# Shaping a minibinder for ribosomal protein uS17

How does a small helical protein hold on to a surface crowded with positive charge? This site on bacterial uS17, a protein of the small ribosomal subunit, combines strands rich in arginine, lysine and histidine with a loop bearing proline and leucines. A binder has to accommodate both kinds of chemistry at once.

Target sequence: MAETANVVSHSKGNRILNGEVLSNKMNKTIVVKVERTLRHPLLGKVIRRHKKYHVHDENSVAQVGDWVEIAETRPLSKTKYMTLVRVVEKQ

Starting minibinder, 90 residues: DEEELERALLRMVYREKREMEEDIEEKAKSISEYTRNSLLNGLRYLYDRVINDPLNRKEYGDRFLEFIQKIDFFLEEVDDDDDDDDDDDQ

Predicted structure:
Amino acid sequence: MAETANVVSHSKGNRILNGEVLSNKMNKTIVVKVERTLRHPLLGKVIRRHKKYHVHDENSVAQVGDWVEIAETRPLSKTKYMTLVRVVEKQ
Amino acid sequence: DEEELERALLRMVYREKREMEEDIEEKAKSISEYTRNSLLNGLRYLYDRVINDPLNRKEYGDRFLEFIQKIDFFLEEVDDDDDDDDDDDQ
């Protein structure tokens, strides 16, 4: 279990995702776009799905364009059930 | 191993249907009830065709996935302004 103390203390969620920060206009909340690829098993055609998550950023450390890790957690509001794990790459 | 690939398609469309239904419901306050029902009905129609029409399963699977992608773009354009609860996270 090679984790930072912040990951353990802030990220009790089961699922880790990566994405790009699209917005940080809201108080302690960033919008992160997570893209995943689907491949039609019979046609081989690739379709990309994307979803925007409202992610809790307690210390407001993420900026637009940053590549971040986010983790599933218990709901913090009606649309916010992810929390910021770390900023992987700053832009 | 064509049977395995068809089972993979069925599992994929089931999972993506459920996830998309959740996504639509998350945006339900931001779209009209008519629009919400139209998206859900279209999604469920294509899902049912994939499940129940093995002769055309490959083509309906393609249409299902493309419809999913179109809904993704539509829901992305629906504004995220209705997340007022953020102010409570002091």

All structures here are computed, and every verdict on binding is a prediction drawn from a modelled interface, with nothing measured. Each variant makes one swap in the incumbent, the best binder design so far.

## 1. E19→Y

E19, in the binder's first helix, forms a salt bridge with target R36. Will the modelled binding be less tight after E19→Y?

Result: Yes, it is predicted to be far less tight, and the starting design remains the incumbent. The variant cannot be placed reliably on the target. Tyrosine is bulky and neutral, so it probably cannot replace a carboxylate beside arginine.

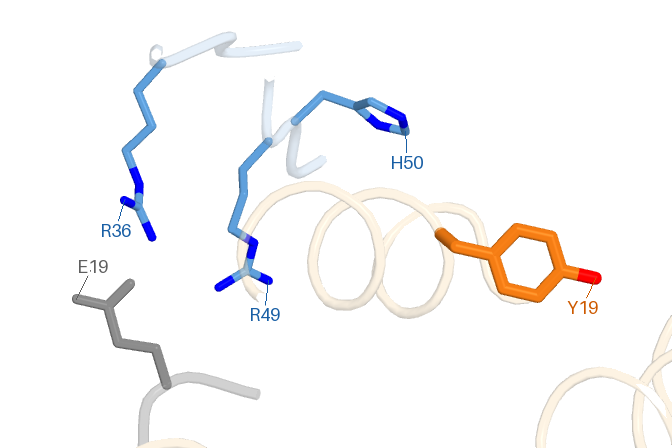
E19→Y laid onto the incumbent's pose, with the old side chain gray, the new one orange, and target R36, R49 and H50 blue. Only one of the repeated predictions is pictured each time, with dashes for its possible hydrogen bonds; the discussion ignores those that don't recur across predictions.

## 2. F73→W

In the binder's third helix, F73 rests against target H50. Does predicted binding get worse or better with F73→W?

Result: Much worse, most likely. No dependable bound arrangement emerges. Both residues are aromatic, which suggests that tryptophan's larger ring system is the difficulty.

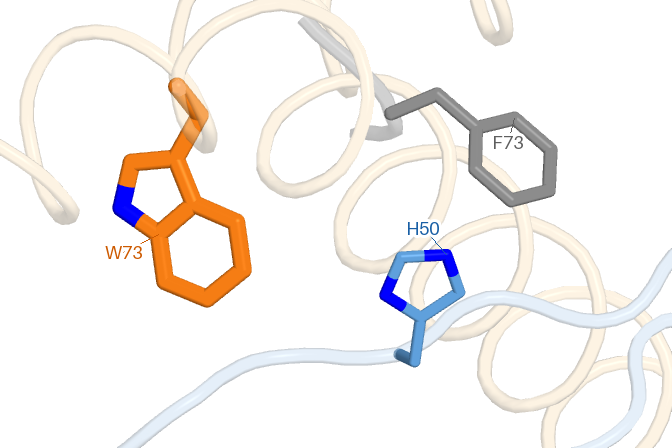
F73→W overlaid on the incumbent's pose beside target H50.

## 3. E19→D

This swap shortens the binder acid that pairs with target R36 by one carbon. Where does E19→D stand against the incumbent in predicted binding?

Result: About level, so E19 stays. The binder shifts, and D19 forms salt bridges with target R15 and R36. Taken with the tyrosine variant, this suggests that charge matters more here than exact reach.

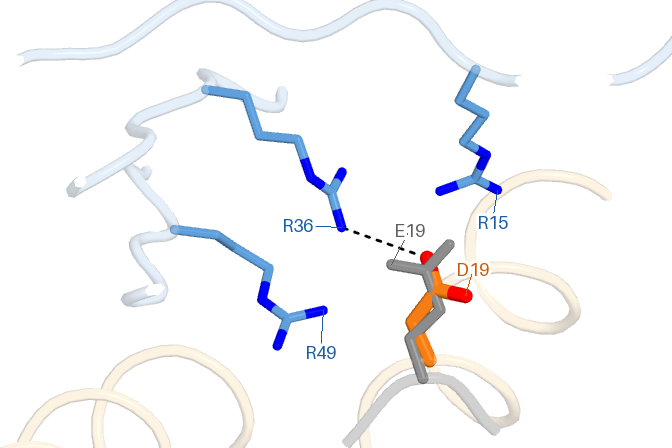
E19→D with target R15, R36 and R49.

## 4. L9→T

+ + + + +

(HOW TO COMPLETE THIS TASK): Every entry above is to be repeated word for word, with all pictures omitted.

(ANSWER AREA):
# Shaping a minibinder for ribosomal protein uS17

How does a small helical protein hold on to a surface crowded with positive charge? This site on bacterial uS17, a protein of the small ribosomal subunit, combines strands rich in arginine, lysine and histidine with a loop bearing proline and leucines. A binder has to accommodate both kinds of chemistry at once.

Target sequence: MAETANVVSHSKGNRILNGEVLSNKMNKTIVVKVERTLRHPLLGKVIRRHKKYHVHDENSVAQVGDWVEIAETRPLSKTKYMTLVRVVEKQ

Starting minibinder, 90 residues: DEEELERALLRMVYREKREMEEDIEEKAKSISEYTRNSLLNGLRYLYDRVINDPLNRKEYGDRFLEFIQKIDFFLEEVDDDDDDDDDDDQ

Predicted structure:
Amino acid sequence: MAETANVVSHSKGNRILNGEVLSNKMNKTIVVKVERTLRHPLLGKVIRRHKKYHVHDENSVAQVGDWVEIAETRPLSKTKYMTLVRVVEKQ
Amino acid sequence: DEEELERALLRMVYREKREMEEDIEEKAKSISEYTRNSLLNGLRYLYDRVINDPLNRKEYGDRFLEFIQKIDFFLEEVDDDDDDDDDDDQ
């Protein structure tokens, strides 16, 4: 279990995702776009799905364009059930 | 191993249907009830065709996935302004 103390203390969620920060206009909340690829098993055609998550950023450390890790957690509001794990790459 | 690939398609469309239904419901306050029902009905129609029409399963699977992608773009354009609860996270 090679984790930072912040990951353990802030990220009790089961699922880790990566994405790009699209917005940080809201108080302690960033919008992160997570893209995943689907491949039609019979046609081989690739379709990309994307979803925007409202992610809790307690210390407001993420900026637009940053590549971040986010983790599933218990709901913090009606649309916010992810929390910021770390900023992987700053832009 | 064509049977395995068809089972993979069925599992994929089931999972993506459920996830998309959740996504639509998350945006339900931001779209009209008519629009919400139209998206859900279209999604469920294509899902049912994939499940129940093995002769055309490959083509309906393609249409299902493309419809999913179109809904993704539509829901992305629906504004995220209705997340007022953020102010409570002091």

All structures here are computed, and every verdict on binding is a prediction drawn from a modelled interface, with nothing measured. Each variant makes one swap in the incumbent, the best binder design so far.

## 1. E19→Y

E19, in the binder's first helix, forms a salt bridge with target R36. Will the modelled binding be less tight after E19→Y?

Result: Yes, it is predicted to be far less tight, and the starting design remains the incumbent. The variant cannot be placed reliably on the target. Tyrosine is bulky and neutral, so it probably cannot replace a carboxylate beside arginine.

E19→Y laid onto the incumbent's pose, with the old side chain gray, the new one orange, and target R36, R49 and H50 blue. Only one of the repeated predictions is pictured each time, with dashes for its possible hydrogen bonds; the discussion ignores those that don't recur across predictions.

## 2. F73→W

In the binder's third helix, F73 rests against target H50. Does predicted binding get worse or better with F73→W?

Result: Much worse, most likely. No dependable bound arrangement emerges. Both residues are aromatic, which suggests that tryptophan's larger ring system is the difficulty.

F73→W overlaid on the incumbent's pose beside target H50.

## 3. E19→D

This swap shortens the binder acid that pairs with target R36 by one carbon. Where does E19→D stand against the incumbent in predicted binding?

Result: About level, so E19 stays. The binder shifts, and D19 forms salt bridges with target R15 and R36. Taken with the tyrosine variant, this suggests that charge matters more here than exact reach.

E19→D with target R15, R36 and R49.

## 4. L9→T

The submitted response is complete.